So, since your blood and tears do not disgust you, go ahead, feed confidently on the adolescent's tears and blood. Blindfold him, while you tear open his quivering flesh; and, after listening to his resplendent squeals for a few hours, similar to the shrieks of death one hears from the throats of the mortally wounded on battlefields, then, running faster than an avalanche, fly back in from the room next door, pretending to rush to his rescue. Untie his hands, with their swollen nerves and veins, and restore sight to his distraught eyes by licking his tears and blood. Oh, what a genuine and noble change of heart!
O child, who has just undergone such cruel torture, who could have ever committed such an unspeakable crime upon you!
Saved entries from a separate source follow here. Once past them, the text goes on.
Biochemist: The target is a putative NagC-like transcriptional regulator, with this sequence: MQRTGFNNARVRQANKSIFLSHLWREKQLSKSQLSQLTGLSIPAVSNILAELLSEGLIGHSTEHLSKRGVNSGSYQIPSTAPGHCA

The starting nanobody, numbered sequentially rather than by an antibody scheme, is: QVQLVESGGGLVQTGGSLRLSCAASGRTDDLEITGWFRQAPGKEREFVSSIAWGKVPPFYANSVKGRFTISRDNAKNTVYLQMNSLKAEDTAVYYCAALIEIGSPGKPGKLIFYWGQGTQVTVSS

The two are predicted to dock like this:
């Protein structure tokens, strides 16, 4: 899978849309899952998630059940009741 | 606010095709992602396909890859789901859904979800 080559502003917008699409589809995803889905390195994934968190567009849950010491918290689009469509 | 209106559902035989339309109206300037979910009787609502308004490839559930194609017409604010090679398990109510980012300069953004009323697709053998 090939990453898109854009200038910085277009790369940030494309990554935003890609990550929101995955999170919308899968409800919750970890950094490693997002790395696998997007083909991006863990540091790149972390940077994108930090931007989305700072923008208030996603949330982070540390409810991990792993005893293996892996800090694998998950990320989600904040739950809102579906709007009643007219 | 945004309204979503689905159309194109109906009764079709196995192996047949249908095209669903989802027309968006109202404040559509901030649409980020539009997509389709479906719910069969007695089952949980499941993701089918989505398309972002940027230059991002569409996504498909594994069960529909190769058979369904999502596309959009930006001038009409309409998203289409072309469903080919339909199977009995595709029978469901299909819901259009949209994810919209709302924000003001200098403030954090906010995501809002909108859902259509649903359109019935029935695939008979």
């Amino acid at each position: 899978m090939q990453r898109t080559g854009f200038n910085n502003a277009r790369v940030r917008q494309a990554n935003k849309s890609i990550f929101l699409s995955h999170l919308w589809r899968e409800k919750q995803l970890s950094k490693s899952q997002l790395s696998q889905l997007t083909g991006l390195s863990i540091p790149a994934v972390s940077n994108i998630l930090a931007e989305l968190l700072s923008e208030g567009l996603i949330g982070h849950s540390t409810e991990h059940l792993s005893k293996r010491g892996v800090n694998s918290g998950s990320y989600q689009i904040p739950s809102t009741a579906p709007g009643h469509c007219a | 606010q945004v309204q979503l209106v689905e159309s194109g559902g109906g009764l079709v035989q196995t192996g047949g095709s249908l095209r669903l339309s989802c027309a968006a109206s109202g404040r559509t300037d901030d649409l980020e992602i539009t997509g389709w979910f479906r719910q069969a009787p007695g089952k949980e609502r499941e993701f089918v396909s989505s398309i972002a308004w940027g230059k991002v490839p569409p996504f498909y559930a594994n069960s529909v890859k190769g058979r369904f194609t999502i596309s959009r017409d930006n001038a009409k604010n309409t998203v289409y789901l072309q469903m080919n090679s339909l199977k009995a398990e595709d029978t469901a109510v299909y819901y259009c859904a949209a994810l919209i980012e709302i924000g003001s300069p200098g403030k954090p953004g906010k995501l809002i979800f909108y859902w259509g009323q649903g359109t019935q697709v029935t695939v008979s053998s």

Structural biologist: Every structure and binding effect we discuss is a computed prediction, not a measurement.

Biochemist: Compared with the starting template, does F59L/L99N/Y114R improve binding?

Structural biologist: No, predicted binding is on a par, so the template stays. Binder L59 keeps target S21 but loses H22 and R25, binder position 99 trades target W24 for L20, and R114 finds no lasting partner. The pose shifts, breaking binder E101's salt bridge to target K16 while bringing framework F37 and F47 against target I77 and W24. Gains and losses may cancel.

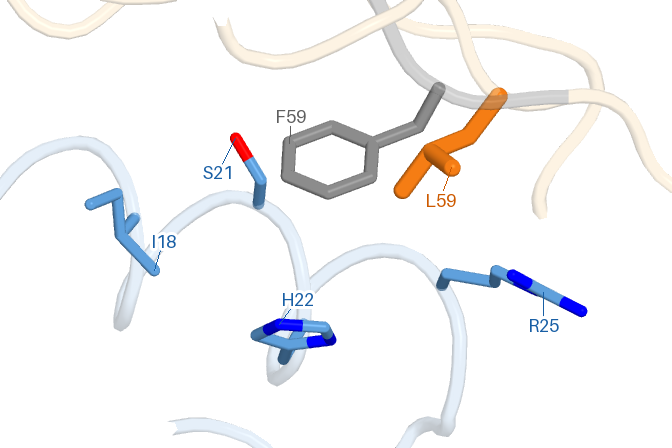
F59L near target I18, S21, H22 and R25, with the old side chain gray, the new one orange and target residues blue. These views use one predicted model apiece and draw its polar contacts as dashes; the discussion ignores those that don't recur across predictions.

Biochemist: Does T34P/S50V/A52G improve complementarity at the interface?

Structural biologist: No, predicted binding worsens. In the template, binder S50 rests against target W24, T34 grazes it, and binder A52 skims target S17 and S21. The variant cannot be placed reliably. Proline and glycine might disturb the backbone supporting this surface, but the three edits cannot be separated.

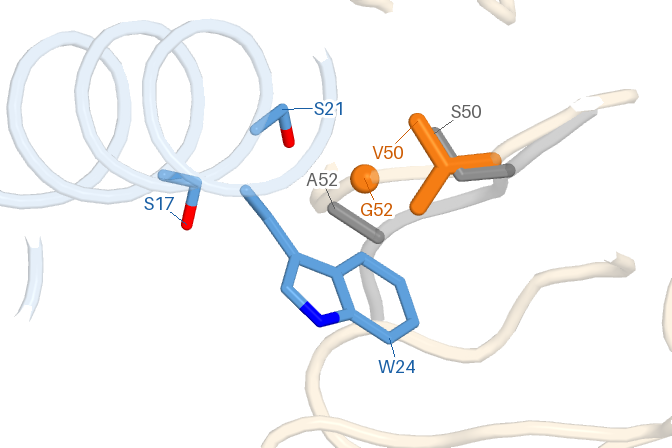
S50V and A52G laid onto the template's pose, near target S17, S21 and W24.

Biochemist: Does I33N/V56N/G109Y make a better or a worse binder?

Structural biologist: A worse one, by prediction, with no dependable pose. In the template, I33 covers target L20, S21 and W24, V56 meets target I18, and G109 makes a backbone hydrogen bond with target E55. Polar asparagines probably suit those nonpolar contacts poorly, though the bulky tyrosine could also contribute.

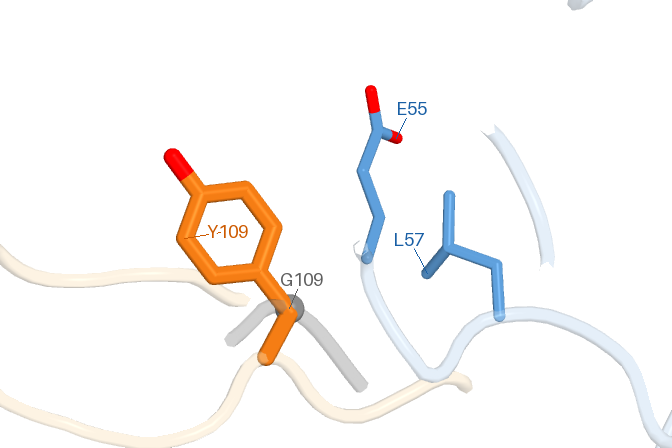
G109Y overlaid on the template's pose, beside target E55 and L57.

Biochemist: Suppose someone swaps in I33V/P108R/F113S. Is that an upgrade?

You poor soul! The agony you must be going through! And if your mother were to know of this, she would be no closer to death, so feared by evildoers, than I am now. Alas! What, then, are good and evil? Might they be one and the same thing, by which in our furious rage we attest our impotence and our passionate thirst to attain the infinite by even the maddest means? Or might they be two separate things? Yes... they'd better be one and the same... for, if not, what shall become of me on the Day of Judgment? Forgive me, child. Here before your noble and sacred eyes stands the man who crushed your bones and tore off the strips of flesh dangling from various parts of your body. Was it a frenzied inspiration of my delirious mind, was it a deep inner instinct independent of my reason, such as that of the eagle tearing at its prey, that drove me to commit this crime? And yet, as much as my victim, I suffered! Forgive me, child. Once we are freed from this transient life, I want us to be entwined for evermore, becoming but one being, my mouth fused to your mouth. But even so, my punishment will not be complete. So you will tear at me, without ever stopping, with your teeth and nails at the same time. I will adorn and embalm my body with perfumes and garlands for this expiatory holocaust; and together we shall suffer, I from being torn, you from tearing me... my mouth fused to yours. O blond-haired child, with your eyes so gentle, will you now do what I advise you? Despite yourself, I wish you to do it, and you will set my conscience at rest.
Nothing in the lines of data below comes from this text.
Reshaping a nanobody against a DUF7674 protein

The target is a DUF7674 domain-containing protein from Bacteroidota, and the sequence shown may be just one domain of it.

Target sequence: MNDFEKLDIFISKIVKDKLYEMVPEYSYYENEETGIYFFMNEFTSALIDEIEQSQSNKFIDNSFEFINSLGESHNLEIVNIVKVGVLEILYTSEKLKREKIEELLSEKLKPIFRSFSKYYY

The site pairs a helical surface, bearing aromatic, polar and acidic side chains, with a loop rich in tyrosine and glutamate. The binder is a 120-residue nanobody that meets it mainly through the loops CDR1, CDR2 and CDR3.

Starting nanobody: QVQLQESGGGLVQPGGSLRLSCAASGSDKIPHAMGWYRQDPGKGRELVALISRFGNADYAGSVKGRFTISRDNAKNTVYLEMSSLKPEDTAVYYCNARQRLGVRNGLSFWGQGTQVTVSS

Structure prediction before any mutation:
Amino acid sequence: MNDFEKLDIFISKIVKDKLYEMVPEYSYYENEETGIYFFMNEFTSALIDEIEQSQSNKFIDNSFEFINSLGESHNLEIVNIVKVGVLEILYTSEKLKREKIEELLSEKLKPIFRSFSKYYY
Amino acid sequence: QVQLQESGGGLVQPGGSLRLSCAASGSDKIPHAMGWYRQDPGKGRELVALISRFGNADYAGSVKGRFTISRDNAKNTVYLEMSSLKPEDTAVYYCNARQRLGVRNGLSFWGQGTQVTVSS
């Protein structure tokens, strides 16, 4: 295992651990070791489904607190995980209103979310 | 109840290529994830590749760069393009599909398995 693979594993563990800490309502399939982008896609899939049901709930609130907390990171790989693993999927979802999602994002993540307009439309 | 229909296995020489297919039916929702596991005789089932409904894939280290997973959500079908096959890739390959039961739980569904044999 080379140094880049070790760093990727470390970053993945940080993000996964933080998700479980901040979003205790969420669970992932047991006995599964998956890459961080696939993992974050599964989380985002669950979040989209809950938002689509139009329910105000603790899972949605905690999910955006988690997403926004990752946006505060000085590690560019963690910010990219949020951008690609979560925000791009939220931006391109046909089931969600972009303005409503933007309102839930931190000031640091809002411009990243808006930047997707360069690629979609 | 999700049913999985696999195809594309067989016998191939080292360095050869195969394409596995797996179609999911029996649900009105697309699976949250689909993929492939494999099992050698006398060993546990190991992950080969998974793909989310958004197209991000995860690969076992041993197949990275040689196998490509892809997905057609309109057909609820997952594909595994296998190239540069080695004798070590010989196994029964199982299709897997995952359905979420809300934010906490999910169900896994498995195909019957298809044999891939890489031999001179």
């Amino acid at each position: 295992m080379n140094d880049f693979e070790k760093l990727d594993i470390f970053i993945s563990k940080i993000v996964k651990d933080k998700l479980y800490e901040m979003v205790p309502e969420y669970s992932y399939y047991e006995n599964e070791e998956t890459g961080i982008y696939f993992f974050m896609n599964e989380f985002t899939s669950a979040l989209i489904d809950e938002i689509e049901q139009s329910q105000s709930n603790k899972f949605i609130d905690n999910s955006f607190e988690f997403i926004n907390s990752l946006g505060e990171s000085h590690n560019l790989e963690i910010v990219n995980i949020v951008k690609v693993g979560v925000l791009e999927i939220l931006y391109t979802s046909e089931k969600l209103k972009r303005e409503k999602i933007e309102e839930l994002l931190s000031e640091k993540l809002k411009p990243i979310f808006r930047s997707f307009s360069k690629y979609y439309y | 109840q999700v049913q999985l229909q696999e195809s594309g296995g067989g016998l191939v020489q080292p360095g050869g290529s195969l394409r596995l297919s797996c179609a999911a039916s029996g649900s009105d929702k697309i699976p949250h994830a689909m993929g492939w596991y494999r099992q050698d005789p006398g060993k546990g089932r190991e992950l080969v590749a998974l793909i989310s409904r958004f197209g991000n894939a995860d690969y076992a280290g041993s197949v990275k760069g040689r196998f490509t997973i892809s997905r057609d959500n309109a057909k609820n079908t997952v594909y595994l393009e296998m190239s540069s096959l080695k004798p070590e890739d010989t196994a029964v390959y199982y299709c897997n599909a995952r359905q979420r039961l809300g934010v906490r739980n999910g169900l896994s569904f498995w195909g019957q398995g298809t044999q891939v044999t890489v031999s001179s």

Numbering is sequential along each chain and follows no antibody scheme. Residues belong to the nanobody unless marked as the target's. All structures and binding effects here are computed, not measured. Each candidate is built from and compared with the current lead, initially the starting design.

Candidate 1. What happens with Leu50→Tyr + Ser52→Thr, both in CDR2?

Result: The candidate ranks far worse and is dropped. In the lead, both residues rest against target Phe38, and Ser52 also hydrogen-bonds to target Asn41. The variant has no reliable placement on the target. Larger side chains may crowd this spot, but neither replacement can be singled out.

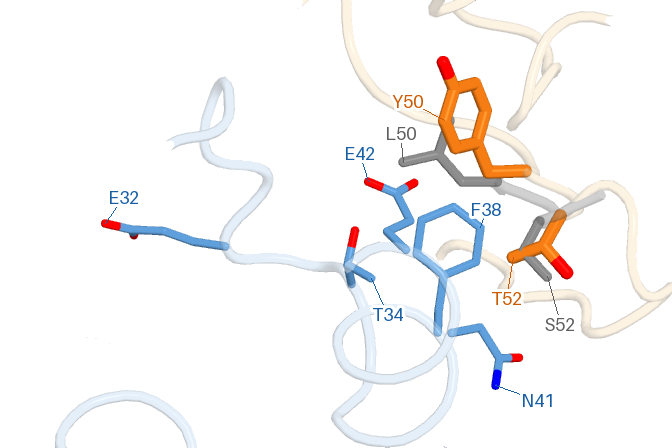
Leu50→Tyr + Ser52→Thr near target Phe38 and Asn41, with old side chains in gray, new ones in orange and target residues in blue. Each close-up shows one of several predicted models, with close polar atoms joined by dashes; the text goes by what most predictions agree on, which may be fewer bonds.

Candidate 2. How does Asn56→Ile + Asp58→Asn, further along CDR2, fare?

And in saying this, you will have wronged a human being and be loved by that same being: therein lies the greatest conceivable happiness. Later, you could take him to the hospital, for the crippled boy will be in no condition to earn a living. They will proclaim you a hero, and centuries from now, laurel crowns and gold medals will cover your bare feet on your ancient iconic tomb.
On my daily walk I used to pass through a narrow street every day. Every day a slim ten-year-old girl would follow me along the street, keeping a respectful distance, looking at me with sympathetic, curious eyes. She was big for her age, and had a well-shaped body. Long, black hair, parted on her head, fell in separate tresses on to shoulders like marble.
One day she was following me as usual; the sturdy arms of a woman of the people caught her by the hair, like a whirlwind catches a leaf, and slapped her twice, brutally, on her proud, silent face. Then she brought that straying consciousness back home. I tried in vain to appear unconcerned; she never failed to pursue me, though her presence had by now become irksome. When I took a different route, she would stop, struggling violently to control herself, at the end of the street, standing still as the statue of silence, and she would not cease looking before her until I was out of sight.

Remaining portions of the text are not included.